Em 1985 surgiu a oportunidade de um estágio de pós-doutorado na França, no laboratório de Alain Sarasin, no Institut des Recherches Scientifiques sur le Cancer, em Villejuif, próximo a Paris. Foi outra experiência magnífica. É uma coisa inimaginável para nós, brasileiros, trabalhar com tanta estrutura. Além dos recursos materiais, havia a facilidade para a obtenção rápida de insumos e o apoio de técnicos que auxiliavam nas investigações, além da possibilidade de interlocução com os cientistas que já pesquisavam o mesmo tema. Minha temporada fora serviu também para eu ter certeza de que queria construir minha carreira científica no Brasil, fazer minhas pesquisas aqui e, sobretudo, ensinar. Três anos depois, sendo dois com bolsa concedida pelo CNPq e um com bolsa da França, decidi voltar para a USP. Não apenas porque foi na USP que tudo começou para mim, mas principalmente pelo que a FAPESP representava – e representa – para o fomento à pesquisa. Havia também a questão da autonomia. Não precisava adequar minha pesquisa à determinada área de interesse por causa da fonte de recursos.
Desde então sigo me aprofundando em genética e estudando sistemas de reparo de DNA, ou seja, investigando os mecanismos de proteção do genoma contra agressões físicas e químicas do ambiente celular. Esses sistemas de reparo de DNA estão relacionados à gênese de tumores e ao envelhecimento, por exemplo. Para entender como funcionam as coisas, é preciso mergulhar na pesquisa, que exige envolvimento integral. Não é algo que dá para fazer parcialmente.

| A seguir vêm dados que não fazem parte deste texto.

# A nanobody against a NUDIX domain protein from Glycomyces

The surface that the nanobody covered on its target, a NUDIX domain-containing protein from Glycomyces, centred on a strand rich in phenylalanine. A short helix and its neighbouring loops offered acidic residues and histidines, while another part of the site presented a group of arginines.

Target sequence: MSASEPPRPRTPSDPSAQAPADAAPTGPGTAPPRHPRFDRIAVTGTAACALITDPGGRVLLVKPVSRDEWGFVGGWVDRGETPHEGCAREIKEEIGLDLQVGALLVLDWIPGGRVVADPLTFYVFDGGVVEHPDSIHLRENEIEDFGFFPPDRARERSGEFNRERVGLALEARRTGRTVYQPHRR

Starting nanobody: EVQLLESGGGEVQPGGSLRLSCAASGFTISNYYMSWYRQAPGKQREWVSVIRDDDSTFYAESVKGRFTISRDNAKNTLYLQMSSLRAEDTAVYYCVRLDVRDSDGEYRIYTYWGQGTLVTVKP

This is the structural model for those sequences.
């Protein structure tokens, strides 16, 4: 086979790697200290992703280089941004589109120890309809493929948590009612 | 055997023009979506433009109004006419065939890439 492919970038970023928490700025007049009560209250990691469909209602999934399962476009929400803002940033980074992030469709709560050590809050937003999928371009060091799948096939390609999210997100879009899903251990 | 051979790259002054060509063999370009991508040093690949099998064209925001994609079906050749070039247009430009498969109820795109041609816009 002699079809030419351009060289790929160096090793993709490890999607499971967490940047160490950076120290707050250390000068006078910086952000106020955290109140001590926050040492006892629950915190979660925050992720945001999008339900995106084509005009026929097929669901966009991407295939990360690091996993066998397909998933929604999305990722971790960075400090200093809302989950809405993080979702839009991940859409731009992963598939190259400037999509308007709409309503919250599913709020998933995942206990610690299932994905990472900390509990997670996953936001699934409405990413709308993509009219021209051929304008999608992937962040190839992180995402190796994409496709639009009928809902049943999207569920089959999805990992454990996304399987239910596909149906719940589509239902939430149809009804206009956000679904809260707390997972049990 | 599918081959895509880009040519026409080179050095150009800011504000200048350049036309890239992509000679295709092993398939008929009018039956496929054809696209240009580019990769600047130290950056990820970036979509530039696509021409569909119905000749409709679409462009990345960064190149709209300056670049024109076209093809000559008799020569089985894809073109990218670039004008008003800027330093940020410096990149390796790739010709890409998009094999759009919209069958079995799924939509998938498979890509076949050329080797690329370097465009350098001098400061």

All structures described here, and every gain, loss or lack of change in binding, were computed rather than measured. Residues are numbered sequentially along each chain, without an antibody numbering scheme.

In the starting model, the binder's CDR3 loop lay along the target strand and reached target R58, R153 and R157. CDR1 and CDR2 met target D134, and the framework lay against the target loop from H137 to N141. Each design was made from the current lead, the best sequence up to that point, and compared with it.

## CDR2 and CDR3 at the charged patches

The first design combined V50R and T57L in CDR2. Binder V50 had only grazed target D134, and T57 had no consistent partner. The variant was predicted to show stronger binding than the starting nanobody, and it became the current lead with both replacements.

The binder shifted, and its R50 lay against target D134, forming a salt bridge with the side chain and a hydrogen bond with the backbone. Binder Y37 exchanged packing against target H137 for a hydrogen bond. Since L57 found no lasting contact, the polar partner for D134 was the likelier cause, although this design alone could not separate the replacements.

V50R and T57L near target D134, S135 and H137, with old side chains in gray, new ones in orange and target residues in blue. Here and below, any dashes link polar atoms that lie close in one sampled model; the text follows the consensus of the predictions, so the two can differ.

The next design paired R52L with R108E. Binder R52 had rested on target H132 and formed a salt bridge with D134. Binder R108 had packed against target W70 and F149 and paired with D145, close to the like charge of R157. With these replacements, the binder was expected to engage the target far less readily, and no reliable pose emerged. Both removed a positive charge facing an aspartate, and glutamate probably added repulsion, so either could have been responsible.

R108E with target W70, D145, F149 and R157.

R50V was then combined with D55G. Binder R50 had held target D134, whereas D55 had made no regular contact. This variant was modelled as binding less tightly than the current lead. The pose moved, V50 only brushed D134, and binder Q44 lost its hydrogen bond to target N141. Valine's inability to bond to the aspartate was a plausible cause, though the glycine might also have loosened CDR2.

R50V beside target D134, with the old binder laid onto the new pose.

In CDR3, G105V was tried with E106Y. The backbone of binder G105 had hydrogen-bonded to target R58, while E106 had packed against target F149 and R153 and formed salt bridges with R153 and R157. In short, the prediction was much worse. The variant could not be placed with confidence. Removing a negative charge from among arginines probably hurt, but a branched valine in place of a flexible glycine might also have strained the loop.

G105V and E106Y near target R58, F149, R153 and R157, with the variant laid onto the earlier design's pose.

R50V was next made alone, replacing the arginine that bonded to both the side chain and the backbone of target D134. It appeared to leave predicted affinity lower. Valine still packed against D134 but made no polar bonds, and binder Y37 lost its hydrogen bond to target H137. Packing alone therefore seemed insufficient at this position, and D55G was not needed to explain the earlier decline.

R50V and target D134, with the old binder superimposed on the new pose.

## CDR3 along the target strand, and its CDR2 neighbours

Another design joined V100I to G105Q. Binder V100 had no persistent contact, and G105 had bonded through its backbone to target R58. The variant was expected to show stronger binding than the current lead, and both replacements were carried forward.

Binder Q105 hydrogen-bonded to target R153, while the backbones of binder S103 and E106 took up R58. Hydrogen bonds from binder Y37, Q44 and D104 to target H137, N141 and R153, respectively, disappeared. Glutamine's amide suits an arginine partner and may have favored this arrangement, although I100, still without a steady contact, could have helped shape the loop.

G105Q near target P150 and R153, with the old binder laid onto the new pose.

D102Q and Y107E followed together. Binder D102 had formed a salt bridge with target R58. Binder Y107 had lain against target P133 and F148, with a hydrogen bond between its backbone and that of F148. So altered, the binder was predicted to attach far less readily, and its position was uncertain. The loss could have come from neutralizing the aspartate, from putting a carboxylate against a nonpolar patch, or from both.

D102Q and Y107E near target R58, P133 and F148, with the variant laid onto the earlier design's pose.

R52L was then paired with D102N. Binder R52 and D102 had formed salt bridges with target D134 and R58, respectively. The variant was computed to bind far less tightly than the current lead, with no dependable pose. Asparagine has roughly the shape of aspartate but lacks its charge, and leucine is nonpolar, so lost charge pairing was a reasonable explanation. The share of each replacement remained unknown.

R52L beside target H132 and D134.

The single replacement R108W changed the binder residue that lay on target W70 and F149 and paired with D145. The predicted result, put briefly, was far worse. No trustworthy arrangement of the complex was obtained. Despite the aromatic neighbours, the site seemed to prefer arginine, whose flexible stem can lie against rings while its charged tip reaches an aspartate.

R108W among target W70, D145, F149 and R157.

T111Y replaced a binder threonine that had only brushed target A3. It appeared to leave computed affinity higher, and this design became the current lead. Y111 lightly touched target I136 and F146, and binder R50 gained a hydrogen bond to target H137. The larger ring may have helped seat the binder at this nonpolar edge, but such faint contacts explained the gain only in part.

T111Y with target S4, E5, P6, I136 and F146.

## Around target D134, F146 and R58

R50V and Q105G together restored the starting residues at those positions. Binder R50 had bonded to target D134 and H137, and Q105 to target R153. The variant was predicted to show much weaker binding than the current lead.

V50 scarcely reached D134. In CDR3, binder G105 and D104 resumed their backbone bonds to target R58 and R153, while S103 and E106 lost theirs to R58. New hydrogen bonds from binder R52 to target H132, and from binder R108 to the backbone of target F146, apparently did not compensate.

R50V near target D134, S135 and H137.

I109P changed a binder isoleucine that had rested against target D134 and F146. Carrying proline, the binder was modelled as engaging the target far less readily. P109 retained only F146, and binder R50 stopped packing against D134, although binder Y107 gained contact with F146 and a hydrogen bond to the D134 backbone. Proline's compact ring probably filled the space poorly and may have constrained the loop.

Costumo dizer que não tenho criatividade nenhuma, trabalho hoje com as mesmas células que trabalhava na graduação. É uma brincadeira, porque sempre me surpreendo com as descobertas moleculares. Uma célula nunca é igual à outra. A molécula do DNA segue sendo uma das minhas grandes paixões, mas hoje também ando muito interessado pela molécula do RNA. O DNA guarda as informações genéticas. Já o RNA responde pela síntese de proteínas das células do corpo. Trabalho com pesquisa há mais de 40 anos e não deixo de me surpreender com os mistérios da vida. Quem será capaz de dizer por quais caminhos a pesquisa vai nos levar?